── RECORDS FOR THIS EXERCISE

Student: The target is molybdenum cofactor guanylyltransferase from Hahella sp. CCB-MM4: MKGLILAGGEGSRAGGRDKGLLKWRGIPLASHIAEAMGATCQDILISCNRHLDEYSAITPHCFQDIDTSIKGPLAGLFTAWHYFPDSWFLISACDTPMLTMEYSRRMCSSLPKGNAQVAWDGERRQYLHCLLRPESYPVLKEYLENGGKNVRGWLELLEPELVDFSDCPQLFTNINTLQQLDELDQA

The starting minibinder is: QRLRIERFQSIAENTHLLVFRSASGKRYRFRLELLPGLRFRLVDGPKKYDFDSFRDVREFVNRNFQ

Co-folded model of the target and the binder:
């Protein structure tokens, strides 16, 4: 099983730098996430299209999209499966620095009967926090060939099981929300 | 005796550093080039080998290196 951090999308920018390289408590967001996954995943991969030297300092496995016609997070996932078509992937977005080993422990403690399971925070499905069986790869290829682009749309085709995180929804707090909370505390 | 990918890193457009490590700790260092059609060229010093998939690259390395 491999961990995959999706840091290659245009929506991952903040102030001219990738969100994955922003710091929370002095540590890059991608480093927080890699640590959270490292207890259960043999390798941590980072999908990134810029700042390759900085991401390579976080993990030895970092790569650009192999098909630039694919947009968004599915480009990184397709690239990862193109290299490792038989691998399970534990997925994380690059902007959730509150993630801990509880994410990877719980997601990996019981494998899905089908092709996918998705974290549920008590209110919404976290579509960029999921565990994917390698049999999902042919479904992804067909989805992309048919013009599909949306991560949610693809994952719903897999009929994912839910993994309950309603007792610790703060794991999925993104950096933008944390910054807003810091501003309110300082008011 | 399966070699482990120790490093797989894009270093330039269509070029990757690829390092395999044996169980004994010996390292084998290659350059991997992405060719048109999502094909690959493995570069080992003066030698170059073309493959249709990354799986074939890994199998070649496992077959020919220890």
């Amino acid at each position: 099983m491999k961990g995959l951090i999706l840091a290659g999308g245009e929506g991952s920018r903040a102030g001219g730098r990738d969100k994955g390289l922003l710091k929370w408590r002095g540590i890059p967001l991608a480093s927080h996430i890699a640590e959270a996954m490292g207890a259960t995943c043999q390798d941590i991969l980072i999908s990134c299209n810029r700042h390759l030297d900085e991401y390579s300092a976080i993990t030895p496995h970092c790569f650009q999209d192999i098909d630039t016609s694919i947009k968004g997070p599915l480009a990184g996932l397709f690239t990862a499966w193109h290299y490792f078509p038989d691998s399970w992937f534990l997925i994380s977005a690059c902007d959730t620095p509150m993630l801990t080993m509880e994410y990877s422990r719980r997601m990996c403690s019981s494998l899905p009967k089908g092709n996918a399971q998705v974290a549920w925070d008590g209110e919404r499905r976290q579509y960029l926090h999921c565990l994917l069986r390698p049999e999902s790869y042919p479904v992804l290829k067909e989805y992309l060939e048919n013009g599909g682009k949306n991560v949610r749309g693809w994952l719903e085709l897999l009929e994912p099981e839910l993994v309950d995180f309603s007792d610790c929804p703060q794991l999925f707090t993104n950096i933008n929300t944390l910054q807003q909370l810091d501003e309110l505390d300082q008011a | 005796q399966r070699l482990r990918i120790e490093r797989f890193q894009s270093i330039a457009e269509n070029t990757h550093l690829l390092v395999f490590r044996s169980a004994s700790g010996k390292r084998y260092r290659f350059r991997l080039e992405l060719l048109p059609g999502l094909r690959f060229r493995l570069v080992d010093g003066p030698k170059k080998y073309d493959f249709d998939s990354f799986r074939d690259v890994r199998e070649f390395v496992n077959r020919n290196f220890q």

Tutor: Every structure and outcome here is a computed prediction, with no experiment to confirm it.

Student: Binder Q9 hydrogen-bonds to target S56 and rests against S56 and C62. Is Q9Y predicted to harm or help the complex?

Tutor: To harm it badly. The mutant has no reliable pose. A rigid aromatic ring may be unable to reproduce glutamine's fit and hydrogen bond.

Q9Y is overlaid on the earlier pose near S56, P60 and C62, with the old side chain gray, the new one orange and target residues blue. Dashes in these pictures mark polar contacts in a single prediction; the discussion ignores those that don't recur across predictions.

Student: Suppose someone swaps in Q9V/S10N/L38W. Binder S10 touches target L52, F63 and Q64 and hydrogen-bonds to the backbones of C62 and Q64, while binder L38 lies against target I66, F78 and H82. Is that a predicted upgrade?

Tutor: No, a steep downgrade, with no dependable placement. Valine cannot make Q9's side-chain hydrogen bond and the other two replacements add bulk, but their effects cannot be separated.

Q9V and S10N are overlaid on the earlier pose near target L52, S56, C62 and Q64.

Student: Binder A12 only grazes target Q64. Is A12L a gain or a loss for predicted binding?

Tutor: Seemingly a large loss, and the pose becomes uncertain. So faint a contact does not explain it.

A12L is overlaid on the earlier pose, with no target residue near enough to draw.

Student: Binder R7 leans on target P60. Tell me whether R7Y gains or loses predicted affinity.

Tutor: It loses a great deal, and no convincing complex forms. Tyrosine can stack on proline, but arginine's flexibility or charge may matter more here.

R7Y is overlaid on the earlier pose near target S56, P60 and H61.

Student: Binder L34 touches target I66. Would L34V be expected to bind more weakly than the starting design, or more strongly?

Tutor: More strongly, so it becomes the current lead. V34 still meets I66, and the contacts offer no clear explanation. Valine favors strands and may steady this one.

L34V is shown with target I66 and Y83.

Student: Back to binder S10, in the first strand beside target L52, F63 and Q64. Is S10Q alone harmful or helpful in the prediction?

────

WHAT YOU WILL DO: In your answer, repeat each of the records exactly.

ANSWER SPACE:
Student: The target is molybdenum cofactor guanylyltransferase from Hahella sp. CCB-MM4: MKGLILAGGEGSRAGGRDKGLLKWRGIPLASHIAEAMGATCQDILISCNRHLDEYSAITPHCFQDIDTSIKGPLAGLFTAWHYFPDSWFLISACDTPMLTMEYSRRMCSSLPKGNAQVAWDGERRQYLHCLLRPESYPVLKEYLENGGKNVRGWLELLEPELVDFSDCPQLFTNINTLQQLDELDQA

The starting minibinder is: QRLRIERFQSIAENTHLLVFRSASGKRYRFRLELLPGLRFRLVDGPKKYDFDSFRDVREFVNRNFQ

Co-folded model of the target and the binder:
């Protein structure tokens, strides 16, 4: 099983730098996430299209999209499966620095009967926090060939099981929300 | 005796550093080039080998290196 951090999308920018390289408590967001996954995943991969030297300092496995016609997070996932078509992937977005080993422990403690399971925070499905069986790869290829682009749309085709995180929804707090909370505390 | 990918890193457009490590700790260092059609060229010093998939690259390395 491999961990995959999706840091290659245009929506991952903040102030001219990738969100994955922003710091929370002095540590890059991608480093927080890699640590959270490292207890259960043999390798941590980072999908990134810029700042390759900085991401390579976080993990030895970092790569650009192999098909630039694919947009968004599915480009990184397709690239990862193109290299490792038989691998399970534990997925994380690059902007959730509150993630801990509880994410990877719980997601990996019981494998899905089908092709996918998705974290549920008590209110919404976290579509960029999921565990994917390698049999999902042919479904992804067909989805992309048919013009599909949306991560949610693809994952719903897999009929994912839910993994309950309603007792610790703060794991999925993104950096933008944390910054807003810091501003309110300082008011 | 399966070699482990120790490093797989894009270093330039269509070029990757690829390092395999044996169980004994010996390292084998290659350059991997992405060719048109999502094909690959493995570069080992003066030698170059073309493959249709990354799986074939890994199998070649496992077959020919220890």
């Amino acid at each position: 099983m491999k961990g995959l951090i999706l840091a290659g999308g245009e929506g991952s920018r903040a102030g001219g730098r990738d969100k994955g390289l922003l710091k929370w408590r002095g540590i890059p967001l991608a480093s927080h996430i890699a640590e959270a996954m490292g207890a259960t995943c043999q390798d941590i991969l980072i999908s990134c299209n810029r700042h390759l030297d900085e991401y390579s300092a976080i993990t030895p496995h970092c790569f650009q999209d192999i098909d630039t016609s694919i947009k968004g997070p599915l480009a990184g996932l397709f690239t990862a499966w193109h290299y490792f078509p038989d691998s399970w992937f534990l997925i994380s977005a690059c902007d959730t620095p509150m993630l801990t080993m509880e994410y990877s422990r719980r997601m990996c403690s019981s494998l899905p009967k089908g092709n996918a399971q998705v974290a549920w925070d008590g209110e919404r499905r976290q579509y960029l926090h999921c565990l994917l069986r390698p049999e999902s790869y042919p479904v992804l290829k067909e989805y992309l060939e048919n013009g599909g682009k949306n991560v949610r749309g693809w994952l719903e085709l897999l009929e994912p099981e839910l993994v309950d995180f309603s007792d610790c929804p703060q794991l999925f707090t993104n950096i933008n929300t944390l910054q807003q909370l810091d501003e309110l505390d300082q008011a | 005796q399966r070699l482990r990918i120790e490093r797989f890193q894009s270093i330039a457009e269509n070029t990757h550093l690829l390092v395999f490590r044996s169980a004994s700790g010996k390292r084998y260092r290659f350059r991997l080039e992405l060719l048109p059609g999502l094909r690959f060229r493995l570069v080992d010093g003066p030698k170059k080998y073309d493959f249709d998939s990354f799986r074939d690259v890994r199998e070649f390395v496992n077959r020919n290196f220890q």

Tutor: Every structure and outcome here is a computed prediction, with no experiment to confirm it.

Student: Binder Q9 hydrogen-bonds to target S56 and rests against S56 and C62. Is Q9Y predicted to harm or help the complex?

Tutor: To harm it badly. The mutant has no reliable pose. A rigid aromatic ring may be unable to reproduce glutamine's fit and hydrogen bond.

Q9Y is overlaid on the earlier pose near S56, P60 and C62, with the old side chain gray, the new one orange and target residues blue. Dashes in these pictures mark polar contacts in a single prediction; the discussion ignores those that don't recur across predictions.

Student: Suppose someone swaps in Q9V/S10N/L38W. Binder S10 touches target L52, F63 and Q64 and hydrogen-bonds to the backbones of C62 and Q64, while binder L38 lies against target I66, F78 and H82. Is that a predicted upgrade?

Tutor: No, a steep downgrade, with no dependable placement. Valine cannot make Q9's side-chain hydrogen bond and the other two replacements add bulk, but their effects cannot be separated.

Q9V and S10N are overlaid on the earlier pose near target L52, S56, C62 and Q64.

Student: Binder A12 only grazes target Q64. Is A12L a gain or a loss for predicted binding?

Tutor: Seemingly a large loss, and the pose becomes uncertain. So faint a contact does not explain it.

A12L is overlaid on the earlier pose, with no target residue near enough to draw.

Student: Binder R7 leans on target P60. Tell me whether R7Y gains or loses predicted affinity.

Tutor: It loses a great deal, and no convincing complex forms. Tyrosine can stack on proline, but arginine's flexibility or charge may matter more here.

R7Y is overlaid on the earlier pose near target S56, P60 and H61.

Student: Binder L34 touches target I66. Would L34V be expected to bind more weakly than the starting design, or more strongly?

Tutor: More strongly, so it becomes the current lead. V34 still meets I66, and the contacts offer no clear explanation. Valine favors strands and may steady this one.

L34V is shown with target I66 and Y83.

Student: Back to binder S10, in the first strand beside target L52, F63 and Q64. Is S10Q alone harmful or helpful in the prediction?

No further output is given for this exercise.